Another factor is that flea beetles now have more canola to eat, which sustains a larger population of the pests. In 2006, Canadian farmers seeded about 14 million acres of Canada. Since 2012, canola acres have consistently reached 21 to 22 million acres.
As well, flea beetles may have developed resistance to neonicotinoid insecticides. The neonics, which are coated onto every canola seed, may now be less effective than they were in the early 2000s.
“One of the questions that is floating around, people wonder is there resistance … to the clothianidin and thiamethoxam. They’ve been on the market for 20 years. The insect population has been exposed to it, year over year,” said Krista Anderson, an agronomic adviser with Bayer CropScience Canada.
“The answer is possibly, but we don’t know for sure…. No one has actually looked for the mutations in the flea beetles to see if they have that ability to overcome the insecticides.”
No one has looked, until now.
Boyd Mori, an assistant professor in the agriculture, food and nutritional science department at the University of Alberta, is leading a three-year project to understand if flea beetles are resistant to neonic insecticides.
Results Driven Agriculture Research (RDAR), the Alberta Canola Producers Commission, the Western Grains Research Foundation, Bayer and Syngenta are funding Mori’s research.
In the lab, Mori and his team will conduct cage experiments with 25 canola seedlings.
Fifty flea beetles will be added to each cage.
“(We’re) growing (canola) seedlings and then exposing them to flea beetles,” said Mori, an entomologist who studies integrated pest management and sustainable pest control.
“Then, we’re monitoring that for three days (to check) damage and death of the flea beetles.”
The study was supposed to begin in 2021, but the pandemic made it difficult to hire staff and operate laboratories at the university.
So, this spring, Mori and his colleagues will collect flea beetles from multiple locations across the Prairies — likely one location in Manitoba, two in Saskatchewan and three or four in Alberta.
“It doesn’t sound like a lot, but we’re testing three or four different products, plus a fungicide-treated seed (without neonics) and a totally untreated seed,” he said.
“(We’re) also testing some of the newer products, like Buteo Start from Bayer… and a couple of the Syngenta products.”

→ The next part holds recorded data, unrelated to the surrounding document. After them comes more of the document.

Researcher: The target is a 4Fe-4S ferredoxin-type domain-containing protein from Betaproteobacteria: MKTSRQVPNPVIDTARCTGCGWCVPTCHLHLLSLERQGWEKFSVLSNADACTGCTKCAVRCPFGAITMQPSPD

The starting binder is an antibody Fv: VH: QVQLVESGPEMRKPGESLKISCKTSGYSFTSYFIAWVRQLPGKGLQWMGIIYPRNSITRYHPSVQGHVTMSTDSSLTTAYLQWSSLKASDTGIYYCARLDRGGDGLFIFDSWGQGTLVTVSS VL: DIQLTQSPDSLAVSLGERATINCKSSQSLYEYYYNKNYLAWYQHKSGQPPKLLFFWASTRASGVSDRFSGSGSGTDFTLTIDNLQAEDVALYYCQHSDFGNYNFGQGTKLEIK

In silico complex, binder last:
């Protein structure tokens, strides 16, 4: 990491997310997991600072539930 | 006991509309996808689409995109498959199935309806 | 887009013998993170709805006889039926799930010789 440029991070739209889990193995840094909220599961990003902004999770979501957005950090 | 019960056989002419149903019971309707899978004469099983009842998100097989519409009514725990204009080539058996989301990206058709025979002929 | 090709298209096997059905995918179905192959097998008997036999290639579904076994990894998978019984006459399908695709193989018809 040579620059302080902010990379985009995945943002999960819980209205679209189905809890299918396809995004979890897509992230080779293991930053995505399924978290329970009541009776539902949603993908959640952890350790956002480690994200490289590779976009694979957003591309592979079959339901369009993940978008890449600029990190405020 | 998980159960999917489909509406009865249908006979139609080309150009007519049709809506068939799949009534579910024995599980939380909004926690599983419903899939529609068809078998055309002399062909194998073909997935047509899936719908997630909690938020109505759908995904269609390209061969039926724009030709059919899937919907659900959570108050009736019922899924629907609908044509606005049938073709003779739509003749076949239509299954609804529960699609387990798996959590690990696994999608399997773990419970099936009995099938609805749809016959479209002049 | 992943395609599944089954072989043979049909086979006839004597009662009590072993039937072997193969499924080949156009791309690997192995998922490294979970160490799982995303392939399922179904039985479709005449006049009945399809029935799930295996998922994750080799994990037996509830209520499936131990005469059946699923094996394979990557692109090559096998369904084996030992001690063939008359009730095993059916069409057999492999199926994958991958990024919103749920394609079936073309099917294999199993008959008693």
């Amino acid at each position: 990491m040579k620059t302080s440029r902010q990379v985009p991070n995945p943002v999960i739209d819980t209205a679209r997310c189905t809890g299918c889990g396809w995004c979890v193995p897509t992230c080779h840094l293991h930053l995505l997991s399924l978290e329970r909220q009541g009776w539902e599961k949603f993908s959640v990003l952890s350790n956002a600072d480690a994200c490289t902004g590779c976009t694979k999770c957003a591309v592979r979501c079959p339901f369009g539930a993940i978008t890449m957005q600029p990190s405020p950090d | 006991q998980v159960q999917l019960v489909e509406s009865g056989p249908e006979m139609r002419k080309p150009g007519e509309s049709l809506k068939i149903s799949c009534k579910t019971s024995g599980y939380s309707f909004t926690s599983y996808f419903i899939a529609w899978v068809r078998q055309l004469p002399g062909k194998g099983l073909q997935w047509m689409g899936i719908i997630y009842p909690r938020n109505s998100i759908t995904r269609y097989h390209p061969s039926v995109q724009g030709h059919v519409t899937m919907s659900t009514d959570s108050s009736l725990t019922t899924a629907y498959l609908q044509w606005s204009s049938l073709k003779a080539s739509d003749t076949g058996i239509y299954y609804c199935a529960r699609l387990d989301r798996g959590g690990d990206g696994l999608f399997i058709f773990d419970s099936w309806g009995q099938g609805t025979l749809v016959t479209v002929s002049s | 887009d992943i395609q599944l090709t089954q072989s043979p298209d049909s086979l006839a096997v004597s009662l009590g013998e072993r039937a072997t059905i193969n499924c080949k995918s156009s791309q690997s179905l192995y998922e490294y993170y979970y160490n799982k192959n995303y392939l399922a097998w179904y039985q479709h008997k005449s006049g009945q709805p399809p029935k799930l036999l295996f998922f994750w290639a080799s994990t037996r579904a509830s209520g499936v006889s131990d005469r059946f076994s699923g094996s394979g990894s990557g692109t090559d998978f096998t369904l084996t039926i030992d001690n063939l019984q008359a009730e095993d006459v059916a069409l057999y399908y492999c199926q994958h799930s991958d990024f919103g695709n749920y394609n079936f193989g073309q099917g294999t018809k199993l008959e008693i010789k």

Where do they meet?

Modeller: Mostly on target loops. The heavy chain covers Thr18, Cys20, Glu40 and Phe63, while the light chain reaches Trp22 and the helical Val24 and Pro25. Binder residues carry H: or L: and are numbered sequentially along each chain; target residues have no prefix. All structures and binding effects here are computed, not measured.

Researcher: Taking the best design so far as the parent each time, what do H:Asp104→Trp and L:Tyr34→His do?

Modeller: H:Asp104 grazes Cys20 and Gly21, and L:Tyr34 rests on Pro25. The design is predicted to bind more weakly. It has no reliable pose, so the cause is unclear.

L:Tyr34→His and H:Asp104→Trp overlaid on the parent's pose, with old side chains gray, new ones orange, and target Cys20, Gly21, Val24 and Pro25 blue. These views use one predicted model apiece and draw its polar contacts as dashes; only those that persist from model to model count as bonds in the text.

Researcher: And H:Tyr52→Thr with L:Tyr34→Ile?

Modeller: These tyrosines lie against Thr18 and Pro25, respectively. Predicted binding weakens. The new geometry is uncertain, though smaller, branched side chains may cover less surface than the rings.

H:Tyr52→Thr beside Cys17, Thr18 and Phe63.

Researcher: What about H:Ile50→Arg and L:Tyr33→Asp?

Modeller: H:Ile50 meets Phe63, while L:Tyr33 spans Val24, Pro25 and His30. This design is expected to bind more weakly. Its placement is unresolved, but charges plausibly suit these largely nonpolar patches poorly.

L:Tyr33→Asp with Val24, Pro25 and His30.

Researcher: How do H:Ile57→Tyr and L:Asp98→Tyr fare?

Mori and his team will also be looking for differences in the two main types of flea beetles on the Prairies — the crucifer and striped.
Previous research has shown that striped flea beetles are more tolerant of neonicotinoid insecticides. But the striped population didn’t develop resistance because of repeated exposure to neonics.

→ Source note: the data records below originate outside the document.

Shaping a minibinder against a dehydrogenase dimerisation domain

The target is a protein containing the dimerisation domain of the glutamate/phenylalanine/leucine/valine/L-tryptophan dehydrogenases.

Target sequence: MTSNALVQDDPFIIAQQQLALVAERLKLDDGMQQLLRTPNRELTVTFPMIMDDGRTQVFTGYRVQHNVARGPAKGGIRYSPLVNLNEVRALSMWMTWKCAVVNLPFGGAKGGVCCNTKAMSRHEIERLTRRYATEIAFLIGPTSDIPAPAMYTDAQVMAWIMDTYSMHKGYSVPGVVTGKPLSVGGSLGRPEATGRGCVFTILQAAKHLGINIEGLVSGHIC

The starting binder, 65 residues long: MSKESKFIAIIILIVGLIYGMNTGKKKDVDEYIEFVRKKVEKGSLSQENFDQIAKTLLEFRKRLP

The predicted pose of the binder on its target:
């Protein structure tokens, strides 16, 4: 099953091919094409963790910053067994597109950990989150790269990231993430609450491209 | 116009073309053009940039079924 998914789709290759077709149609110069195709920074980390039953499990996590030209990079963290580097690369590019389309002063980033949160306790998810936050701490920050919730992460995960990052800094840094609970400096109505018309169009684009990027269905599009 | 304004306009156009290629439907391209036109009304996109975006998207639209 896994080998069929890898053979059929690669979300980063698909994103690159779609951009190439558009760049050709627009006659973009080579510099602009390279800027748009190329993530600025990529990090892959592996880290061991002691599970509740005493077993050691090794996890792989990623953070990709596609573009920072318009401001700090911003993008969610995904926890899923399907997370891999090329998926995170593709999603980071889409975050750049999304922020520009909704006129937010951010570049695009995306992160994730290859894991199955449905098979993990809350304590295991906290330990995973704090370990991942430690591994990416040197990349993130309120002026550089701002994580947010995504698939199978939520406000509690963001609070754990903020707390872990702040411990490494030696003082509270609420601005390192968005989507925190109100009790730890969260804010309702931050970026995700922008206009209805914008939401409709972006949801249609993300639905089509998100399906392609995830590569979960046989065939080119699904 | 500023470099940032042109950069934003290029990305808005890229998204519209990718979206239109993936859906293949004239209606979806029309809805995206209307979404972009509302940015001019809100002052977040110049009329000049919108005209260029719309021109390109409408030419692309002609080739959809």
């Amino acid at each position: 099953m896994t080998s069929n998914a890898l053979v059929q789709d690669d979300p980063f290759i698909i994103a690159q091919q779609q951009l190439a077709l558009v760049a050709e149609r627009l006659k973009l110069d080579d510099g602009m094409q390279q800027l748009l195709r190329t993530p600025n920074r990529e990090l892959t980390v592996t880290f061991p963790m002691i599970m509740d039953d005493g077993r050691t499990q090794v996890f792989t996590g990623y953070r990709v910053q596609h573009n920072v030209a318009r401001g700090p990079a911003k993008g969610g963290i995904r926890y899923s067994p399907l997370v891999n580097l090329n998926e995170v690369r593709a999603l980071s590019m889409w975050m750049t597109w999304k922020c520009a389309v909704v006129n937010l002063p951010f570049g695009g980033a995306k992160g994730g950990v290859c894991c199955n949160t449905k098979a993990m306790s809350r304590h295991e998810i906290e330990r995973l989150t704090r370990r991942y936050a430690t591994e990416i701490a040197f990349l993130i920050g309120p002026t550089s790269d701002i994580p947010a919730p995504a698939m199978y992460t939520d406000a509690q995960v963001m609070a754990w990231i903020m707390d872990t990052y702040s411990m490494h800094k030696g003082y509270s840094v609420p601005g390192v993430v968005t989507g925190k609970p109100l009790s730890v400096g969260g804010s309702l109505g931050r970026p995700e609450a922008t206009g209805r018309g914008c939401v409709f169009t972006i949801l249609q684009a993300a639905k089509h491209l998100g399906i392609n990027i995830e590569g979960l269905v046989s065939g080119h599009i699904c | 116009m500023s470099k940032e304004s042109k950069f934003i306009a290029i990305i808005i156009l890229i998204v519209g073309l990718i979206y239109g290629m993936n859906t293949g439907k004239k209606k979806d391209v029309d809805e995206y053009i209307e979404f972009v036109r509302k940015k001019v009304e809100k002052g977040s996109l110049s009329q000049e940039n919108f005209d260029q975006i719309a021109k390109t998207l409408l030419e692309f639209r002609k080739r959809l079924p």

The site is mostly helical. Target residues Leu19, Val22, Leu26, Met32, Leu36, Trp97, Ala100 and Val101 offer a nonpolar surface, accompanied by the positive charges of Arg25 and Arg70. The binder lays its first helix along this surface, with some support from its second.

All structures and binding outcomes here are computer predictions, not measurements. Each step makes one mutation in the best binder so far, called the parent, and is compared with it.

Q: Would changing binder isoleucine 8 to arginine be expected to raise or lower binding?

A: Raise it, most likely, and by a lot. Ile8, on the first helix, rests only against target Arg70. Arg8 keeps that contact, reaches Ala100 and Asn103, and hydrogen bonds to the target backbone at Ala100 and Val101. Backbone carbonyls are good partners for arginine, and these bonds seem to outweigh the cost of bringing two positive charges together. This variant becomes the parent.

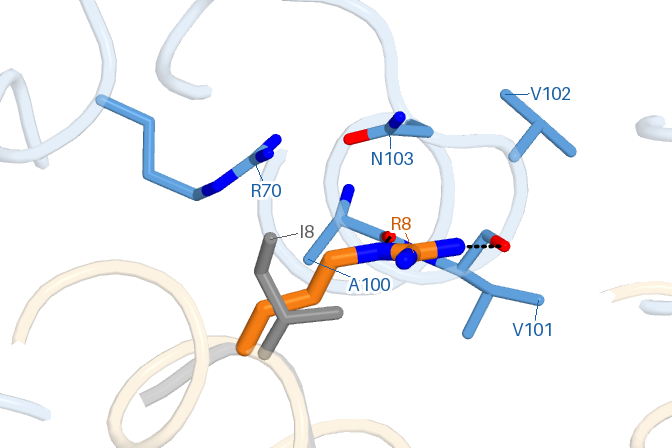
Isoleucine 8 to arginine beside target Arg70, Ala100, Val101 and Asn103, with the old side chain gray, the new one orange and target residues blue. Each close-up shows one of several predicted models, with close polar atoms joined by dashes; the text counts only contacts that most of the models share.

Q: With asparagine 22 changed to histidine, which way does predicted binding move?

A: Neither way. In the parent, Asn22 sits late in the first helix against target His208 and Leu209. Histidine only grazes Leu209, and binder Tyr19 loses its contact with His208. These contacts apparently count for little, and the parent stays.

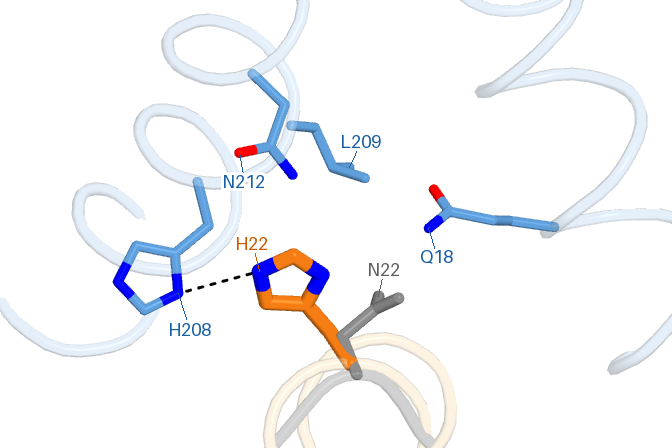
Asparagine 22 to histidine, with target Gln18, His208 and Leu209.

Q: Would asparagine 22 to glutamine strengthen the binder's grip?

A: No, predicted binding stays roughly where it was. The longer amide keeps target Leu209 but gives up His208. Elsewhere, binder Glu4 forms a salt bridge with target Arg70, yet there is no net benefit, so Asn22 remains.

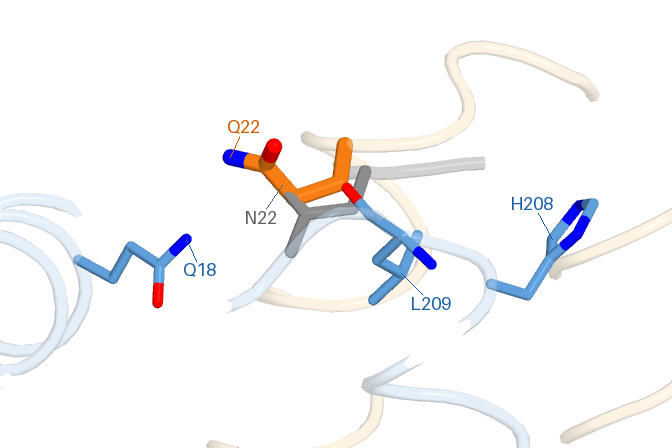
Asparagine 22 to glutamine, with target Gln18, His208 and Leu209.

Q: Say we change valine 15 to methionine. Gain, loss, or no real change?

“We don’t even call it resistance in flea beetles,” Mori said. “The striped flea beetles already have a natural mechanism … that helps them tolerate the neonicotinoids.”
That may explain, at least partially, why flea beetles have become more problematic for canola growers.

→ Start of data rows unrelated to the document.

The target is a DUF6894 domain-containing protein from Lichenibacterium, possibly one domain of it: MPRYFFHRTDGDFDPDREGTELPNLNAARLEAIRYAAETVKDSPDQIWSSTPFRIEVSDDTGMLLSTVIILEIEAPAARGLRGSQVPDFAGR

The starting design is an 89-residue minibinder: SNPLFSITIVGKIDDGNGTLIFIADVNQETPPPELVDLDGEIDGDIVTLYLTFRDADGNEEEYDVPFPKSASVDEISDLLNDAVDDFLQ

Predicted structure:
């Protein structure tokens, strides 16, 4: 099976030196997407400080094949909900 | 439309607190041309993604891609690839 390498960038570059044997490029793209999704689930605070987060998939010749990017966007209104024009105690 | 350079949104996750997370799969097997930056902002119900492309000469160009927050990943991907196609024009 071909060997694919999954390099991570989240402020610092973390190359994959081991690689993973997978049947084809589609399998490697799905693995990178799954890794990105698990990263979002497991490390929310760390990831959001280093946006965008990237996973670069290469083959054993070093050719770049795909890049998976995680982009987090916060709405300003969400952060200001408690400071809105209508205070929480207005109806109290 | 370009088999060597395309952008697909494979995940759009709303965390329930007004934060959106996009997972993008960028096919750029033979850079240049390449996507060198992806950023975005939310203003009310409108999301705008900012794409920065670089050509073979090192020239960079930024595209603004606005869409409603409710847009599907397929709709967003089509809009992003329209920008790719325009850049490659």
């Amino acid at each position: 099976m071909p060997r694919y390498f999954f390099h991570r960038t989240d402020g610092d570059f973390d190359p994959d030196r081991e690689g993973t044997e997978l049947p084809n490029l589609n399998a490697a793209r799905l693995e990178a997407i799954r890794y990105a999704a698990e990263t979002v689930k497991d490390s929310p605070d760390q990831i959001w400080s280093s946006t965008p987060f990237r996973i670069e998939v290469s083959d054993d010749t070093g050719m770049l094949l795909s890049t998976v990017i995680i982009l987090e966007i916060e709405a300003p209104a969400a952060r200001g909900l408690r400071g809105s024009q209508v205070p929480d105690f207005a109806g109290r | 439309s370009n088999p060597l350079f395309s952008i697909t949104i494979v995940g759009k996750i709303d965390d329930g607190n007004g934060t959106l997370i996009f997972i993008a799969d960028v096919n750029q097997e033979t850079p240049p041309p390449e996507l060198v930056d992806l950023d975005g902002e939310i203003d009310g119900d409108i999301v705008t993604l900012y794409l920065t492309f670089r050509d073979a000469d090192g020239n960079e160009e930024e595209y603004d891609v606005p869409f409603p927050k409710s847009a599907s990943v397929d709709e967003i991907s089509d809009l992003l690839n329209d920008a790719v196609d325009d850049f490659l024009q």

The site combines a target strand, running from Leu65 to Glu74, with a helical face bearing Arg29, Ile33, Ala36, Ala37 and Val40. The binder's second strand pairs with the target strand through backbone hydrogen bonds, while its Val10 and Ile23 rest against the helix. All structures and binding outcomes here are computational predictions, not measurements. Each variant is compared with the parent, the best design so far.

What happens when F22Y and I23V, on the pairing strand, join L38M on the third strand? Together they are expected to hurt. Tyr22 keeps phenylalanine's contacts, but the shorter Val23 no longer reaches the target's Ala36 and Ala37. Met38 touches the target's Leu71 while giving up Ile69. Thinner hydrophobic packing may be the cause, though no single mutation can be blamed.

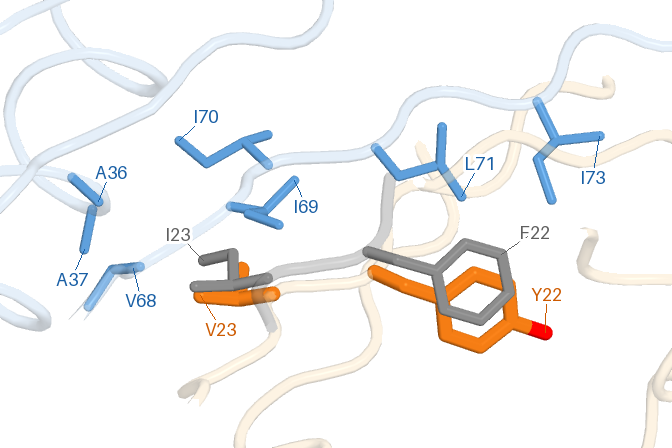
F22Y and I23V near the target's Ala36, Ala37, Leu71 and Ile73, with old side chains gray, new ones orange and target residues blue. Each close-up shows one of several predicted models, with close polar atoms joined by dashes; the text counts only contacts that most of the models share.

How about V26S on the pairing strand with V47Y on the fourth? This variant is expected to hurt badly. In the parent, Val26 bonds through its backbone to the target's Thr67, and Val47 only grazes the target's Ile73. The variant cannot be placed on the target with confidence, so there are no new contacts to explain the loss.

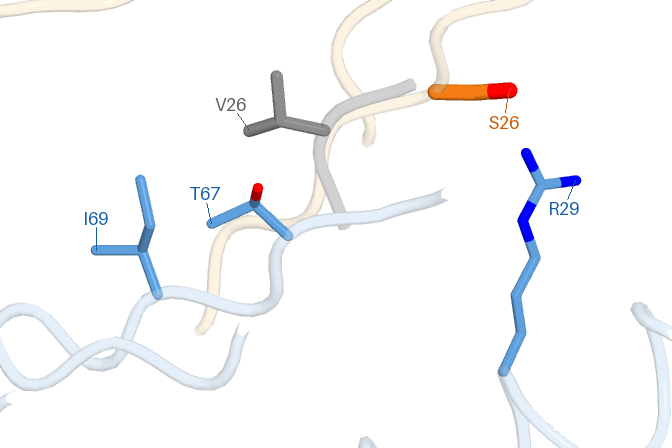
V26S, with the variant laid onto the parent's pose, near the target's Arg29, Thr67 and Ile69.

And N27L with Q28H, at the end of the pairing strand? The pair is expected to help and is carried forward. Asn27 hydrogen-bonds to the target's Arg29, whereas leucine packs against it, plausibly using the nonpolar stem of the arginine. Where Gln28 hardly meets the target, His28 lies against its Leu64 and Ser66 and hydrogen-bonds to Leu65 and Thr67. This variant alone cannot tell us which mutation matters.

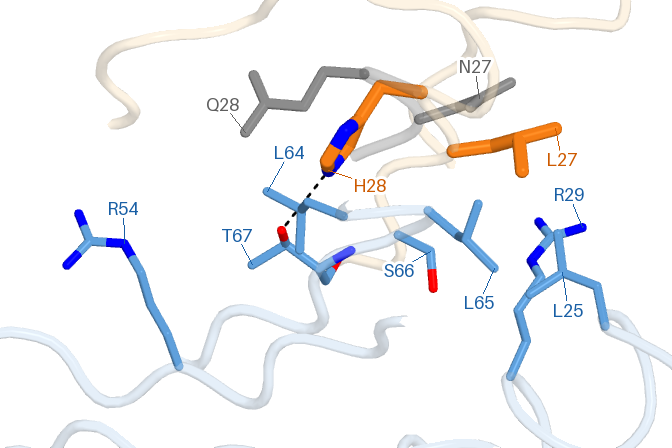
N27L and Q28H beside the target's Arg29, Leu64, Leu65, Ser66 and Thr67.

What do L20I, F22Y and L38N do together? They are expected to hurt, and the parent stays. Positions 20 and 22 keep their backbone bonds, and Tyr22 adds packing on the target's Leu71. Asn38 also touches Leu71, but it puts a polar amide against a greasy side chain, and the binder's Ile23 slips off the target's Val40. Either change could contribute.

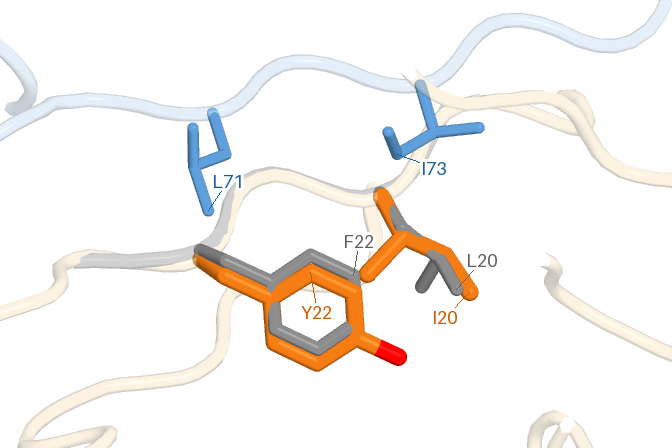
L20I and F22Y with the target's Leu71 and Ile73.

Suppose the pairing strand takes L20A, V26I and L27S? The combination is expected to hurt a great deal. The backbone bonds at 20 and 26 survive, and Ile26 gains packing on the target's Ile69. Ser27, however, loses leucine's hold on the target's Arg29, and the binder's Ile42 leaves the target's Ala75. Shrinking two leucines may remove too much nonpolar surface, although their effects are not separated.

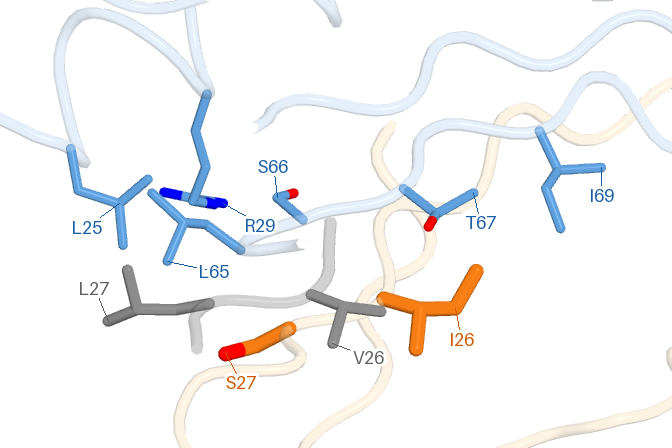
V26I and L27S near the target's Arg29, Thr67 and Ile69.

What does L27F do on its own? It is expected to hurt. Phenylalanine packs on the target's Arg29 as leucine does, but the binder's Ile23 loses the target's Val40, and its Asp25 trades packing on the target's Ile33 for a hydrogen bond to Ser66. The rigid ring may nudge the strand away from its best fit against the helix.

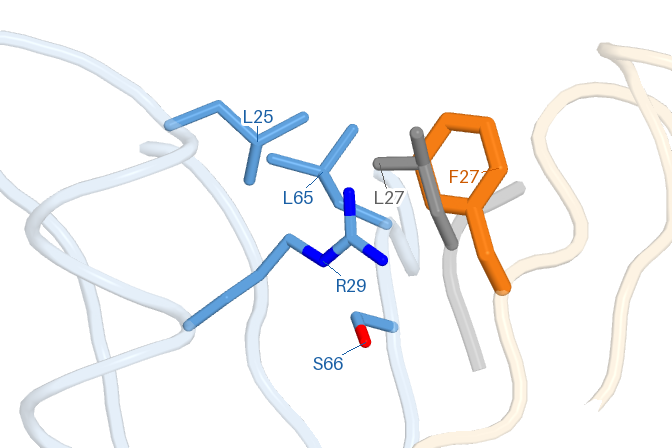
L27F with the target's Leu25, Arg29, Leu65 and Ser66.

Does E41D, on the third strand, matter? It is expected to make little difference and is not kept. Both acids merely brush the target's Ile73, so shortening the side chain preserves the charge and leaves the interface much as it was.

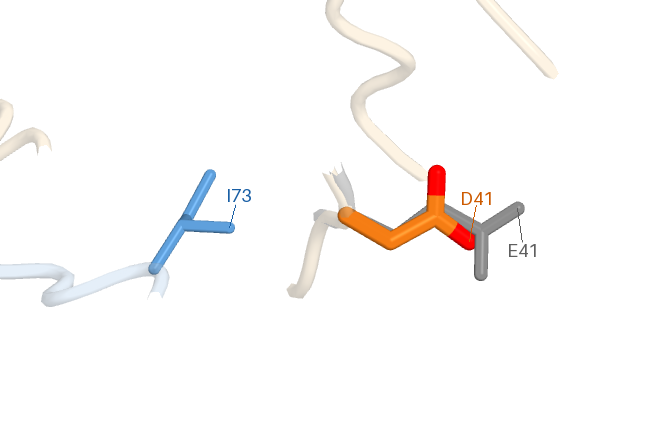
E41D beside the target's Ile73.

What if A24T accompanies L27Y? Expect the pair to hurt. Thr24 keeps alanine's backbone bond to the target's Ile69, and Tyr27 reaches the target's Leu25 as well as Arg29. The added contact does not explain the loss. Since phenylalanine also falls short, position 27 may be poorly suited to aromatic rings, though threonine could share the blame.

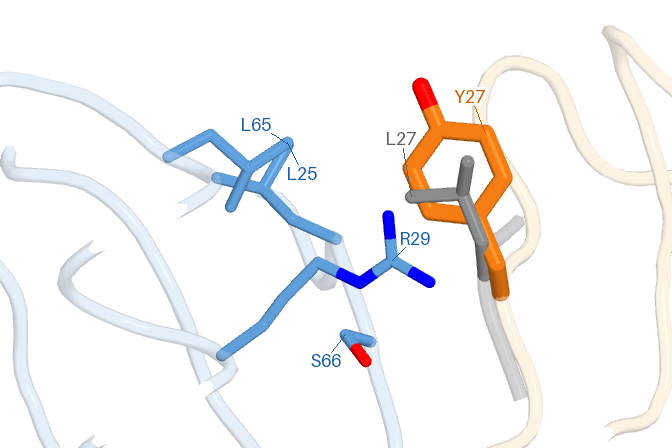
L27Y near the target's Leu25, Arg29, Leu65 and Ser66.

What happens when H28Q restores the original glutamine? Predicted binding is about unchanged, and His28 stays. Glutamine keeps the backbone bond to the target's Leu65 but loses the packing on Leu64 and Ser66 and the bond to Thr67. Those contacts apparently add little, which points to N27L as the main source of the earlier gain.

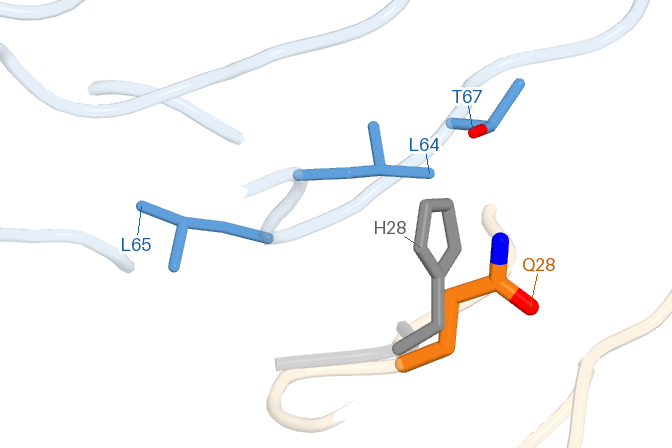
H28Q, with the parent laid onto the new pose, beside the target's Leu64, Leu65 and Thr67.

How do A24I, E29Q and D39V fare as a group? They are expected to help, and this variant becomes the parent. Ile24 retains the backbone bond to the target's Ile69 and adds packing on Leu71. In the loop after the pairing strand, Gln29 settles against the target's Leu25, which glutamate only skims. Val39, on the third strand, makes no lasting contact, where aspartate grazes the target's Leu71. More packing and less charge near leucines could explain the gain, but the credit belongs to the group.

The geography of striped flea beetles has been expanding. At one time they were mostly found in the Parkland region of the northern Prairies, but Agriculture Canada research indicates their range now includes the central and southern parts of the Prairies.
Striped flea beetles could be flourishing because of their natural tolerance to neonics, but no one knows for certain. Maybe crucifer flea beetles have developed resistance to neonics.
“Because we do have all these acres grown with a seed treatment, is that adding increased selective pressure on them and transforming these populations?” Mori said.
Besides monitoring the number of flea beetles that die and those that don’t, the researchers want to understand how the beetles are resistant to the insecticides.
To do that, they will study the genetics of beetles that still exist after eating canola seedlings with neonic insecticides in the plant’s tissue.
“Why (can) these flea beetles feed on neonicotinoid treated seed and survive?” Mori said.
“Are there increased levels of detoxication genes?”
Mori hopes to publish full results and answer such questions by 2024.
In the shorter term, he expects to have some data from the first year of the experiment by late summer or more likely in the fall.